The deal builds on a relationship that began at Thinking Machines' July 2025 seed round, in which NVIDIA participated alongside lead investor Andreessen Horowitz at a $12 billion post-money valuation. Murati, formerly OpenAI's chief technology officer, has positioned the lab around custom-model research and an open-source release strategy, which she signalled at the seed announcement. NVIDIA, for its part, has been steadily extending compute-plus-equity arrangements with frontier labs — including separately disclosed agreements with OpenAI and xAI in 2025 — that bind GPU capacity to long-dated commercial agreements rather than spot purchases.
In the joint release, Murati said: "NVIDIA's technology is the foundation on which the entire field is built. This partnership accelerates our capacity to build AI that people can shape and make their own, as it shapes human potential in turn." NVIDIA founder and CEO Jensen Huang framed the deal in research terms in the same release: "AI is the most powerful knowledge discovery instrument in human history. Thinking Machines has brought together a world-class team to advance the frontier of AI. We are thrilled to partner with Thinking Machines to realize their exciting vision for the future of AI."
The scale is unusual even by 2026 standards. One gigawatt of dedicated AI compute is, by NVIDIA's own published rule of thumb cited by Trending Topics, equivalent to roughly $50 billion to $60 billion in total data-center spending — of which NVIDIA's silicon and rack systems account for around $35 billion — making this single agreement larger than most listed semiconductor companies' annual revenue. By comparison, Microsoft and OpenAI's previously disclosed Stargate phase-one site is targeting a similar gigawatt envelope; xAI's Memphis Colossus expansion sits in the same band. None of these figures imply that all of the capacity ships in 2027 — Vera Rubin volume ramps through 2028 — but the contractual GPU allocation has effectively been removed from the open market.

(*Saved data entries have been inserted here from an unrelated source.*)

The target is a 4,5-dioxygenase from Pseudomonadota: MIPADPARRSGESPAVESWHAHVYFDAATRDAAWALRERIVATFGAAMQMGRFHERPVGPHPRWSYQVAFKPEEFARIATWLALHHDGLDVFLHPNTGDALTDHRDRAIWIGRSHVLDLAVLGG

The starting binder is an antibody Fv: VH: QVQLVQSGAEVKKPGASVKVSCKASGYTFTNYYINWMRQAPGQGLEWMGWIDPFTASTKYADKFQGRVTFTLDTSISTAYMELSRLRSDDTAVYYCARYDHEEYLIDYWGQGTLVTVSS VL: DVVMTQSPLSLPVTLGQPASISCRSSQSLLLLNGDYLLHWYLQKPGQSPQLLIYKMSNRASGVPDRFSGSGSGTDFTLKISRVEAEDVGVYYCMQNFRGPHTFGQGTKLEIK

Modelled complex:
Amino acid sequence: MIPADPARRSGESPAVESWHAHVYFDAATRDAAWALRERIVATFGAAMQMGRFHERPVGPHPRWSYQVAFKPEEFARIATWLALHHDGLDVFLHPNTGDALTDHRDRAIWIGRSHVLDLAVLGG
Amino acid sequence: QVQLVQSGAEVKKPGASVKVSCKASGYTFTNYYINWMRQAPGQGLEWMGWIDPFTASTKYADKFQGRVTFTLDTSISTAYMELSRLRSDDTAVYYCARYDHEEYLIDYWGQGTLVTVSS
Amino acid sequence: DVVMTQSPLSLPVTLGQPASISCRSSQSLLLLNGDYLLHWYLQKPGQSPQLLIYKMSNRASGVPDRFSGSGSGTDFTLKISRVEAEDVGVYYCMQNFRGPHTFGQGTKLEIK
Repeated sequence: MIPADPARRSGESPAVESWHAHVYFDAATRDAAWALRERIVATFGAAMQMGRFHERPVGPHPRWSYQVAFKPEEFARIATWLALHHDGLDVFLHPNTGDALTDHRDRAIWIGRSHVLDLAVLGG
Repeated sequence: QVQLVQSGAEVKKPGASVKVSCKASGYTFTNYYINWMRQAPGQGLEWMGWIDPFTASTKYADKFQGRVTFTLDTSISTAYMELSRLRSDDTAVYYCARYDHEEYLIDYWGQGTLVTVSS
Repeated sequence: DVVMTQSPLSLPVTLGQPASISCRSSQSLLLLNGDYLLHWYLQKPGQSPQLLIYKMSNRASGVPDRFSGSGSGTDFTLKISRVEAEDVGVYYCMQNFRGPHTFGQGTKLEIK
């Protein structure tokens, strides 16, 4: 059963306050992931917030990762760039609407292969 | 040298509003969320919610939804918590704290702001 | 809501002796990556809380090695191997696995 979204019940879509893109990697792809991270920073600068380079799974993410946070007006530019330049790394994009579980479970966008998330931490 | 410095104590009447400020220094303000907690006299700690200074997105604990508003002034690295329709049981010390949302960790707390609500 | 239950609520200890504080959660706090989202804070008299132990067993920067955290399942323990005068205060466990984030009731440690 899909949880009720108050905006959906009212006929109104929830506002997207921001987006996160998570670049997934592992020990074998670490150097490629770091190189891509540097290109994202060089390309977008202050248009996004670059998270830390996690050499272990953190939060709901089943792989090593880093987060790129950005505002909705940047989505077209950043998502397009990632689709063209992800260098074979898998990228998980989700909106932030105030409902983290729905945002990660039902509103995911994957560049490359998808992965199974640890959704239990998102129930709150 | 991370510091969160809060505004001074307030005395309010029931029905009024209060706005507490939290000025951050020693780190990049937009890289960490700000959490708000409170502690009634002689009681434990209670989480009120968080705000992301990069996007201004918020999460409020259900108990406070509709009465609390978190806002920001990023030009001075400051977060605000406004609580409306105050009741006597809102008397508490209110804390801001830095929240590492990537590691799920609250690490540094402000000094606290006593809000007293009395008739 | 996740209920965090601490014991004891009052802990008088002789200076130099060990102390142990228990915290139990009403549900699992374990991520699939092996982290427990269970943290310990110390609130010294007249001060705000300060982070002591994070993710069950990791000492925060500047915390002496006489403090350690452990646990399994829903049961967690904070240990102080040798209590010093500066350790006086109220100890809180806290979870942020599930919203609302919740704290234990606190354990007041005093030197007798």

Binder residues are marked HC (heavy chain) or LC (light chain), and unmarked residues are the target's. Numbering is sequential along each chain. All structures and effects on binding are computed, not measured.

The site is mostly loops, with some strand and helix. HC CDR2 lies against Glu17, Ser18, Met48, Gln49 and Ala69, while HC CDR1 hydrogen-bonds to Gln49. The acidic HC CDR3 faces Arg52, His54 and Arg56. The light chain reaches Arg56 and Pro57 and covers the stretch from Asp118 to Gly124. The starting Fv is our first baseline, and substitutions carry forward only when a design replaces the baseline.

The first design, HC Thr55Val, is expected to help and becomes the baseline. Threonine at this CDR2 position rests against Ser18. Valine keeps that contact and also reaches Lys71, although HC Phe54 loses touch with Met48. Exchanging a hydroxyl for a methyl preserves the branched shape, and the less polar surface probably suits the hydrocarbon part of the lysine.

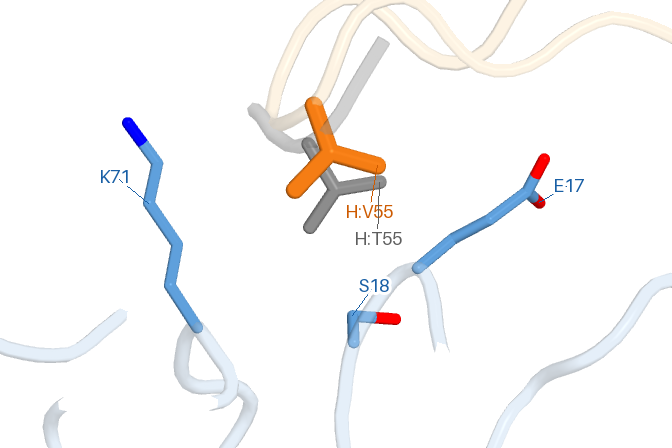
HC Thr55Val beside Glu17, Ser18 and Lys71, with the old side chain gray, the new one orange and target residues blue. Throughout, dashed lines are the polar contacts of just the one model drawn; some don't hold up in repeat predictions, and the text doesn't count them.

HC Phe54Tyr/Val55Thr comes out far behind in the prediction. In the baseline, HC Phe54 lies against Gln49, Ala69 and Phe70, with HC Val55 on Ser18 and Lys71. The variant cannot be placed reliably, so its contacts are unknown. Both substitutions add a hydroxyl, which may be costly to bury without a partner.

Reaction in the industry was mixed. Equity analysts cited by CNBC noted that the announcement, like NVIDIA's earlier OpenAI and xAI deals, blurs the distinction between supplier and shareholder in a way that pulls Vera Rubin allocation away from second-tier labs and inference customers. Open-source researchers on social media — including Soumith Chintala, who posted the announcement — focused instead on whether Thinking Machines' first product will continue to include the open-source component Murati signalled at the seed round. Sherwood News noted that Thinking Machines has yet to publicly demo a frontier model, making the gigawatt commitment a forward bet on team and trajectory.
For us at Enpo Sekai, the partnership is a clean restatement of a structural fact we have been pricing into our product roadmap since 2025: the cost of competing at the foundation-model layer has now crossed gigawatt-scale, which means a Tokyo-based studio our size has no path to that layer and no reason to want one. Our focus stays where it has been — characters, voice and persona on top of whichever frontier model is most appropriate per use case, local-first desktop builds where latency and privacy matter, character games as a vertical, and B2B engine licensing for studios and consumer-product teams that need a defensible character layer without owning the model.
We will be watching three things over the next twelve months: (1) whether Thinking Machines actually ships the open-source component Murati has now committed to twice, since that determines whether mid-tier studios get a real handle on a model trained at this scale; (2) how the gigawatt allocation maps to actual delivered hours in 2027 — if NVIDIA's Vera Rubin yield slips, the agreement is a press release before it is a fleet; (3) whether the equity-plus-supply pattern hardens into a full alignment template across the top labs, because that determines whether the inference market we sell into ends up as five vendors or fifty.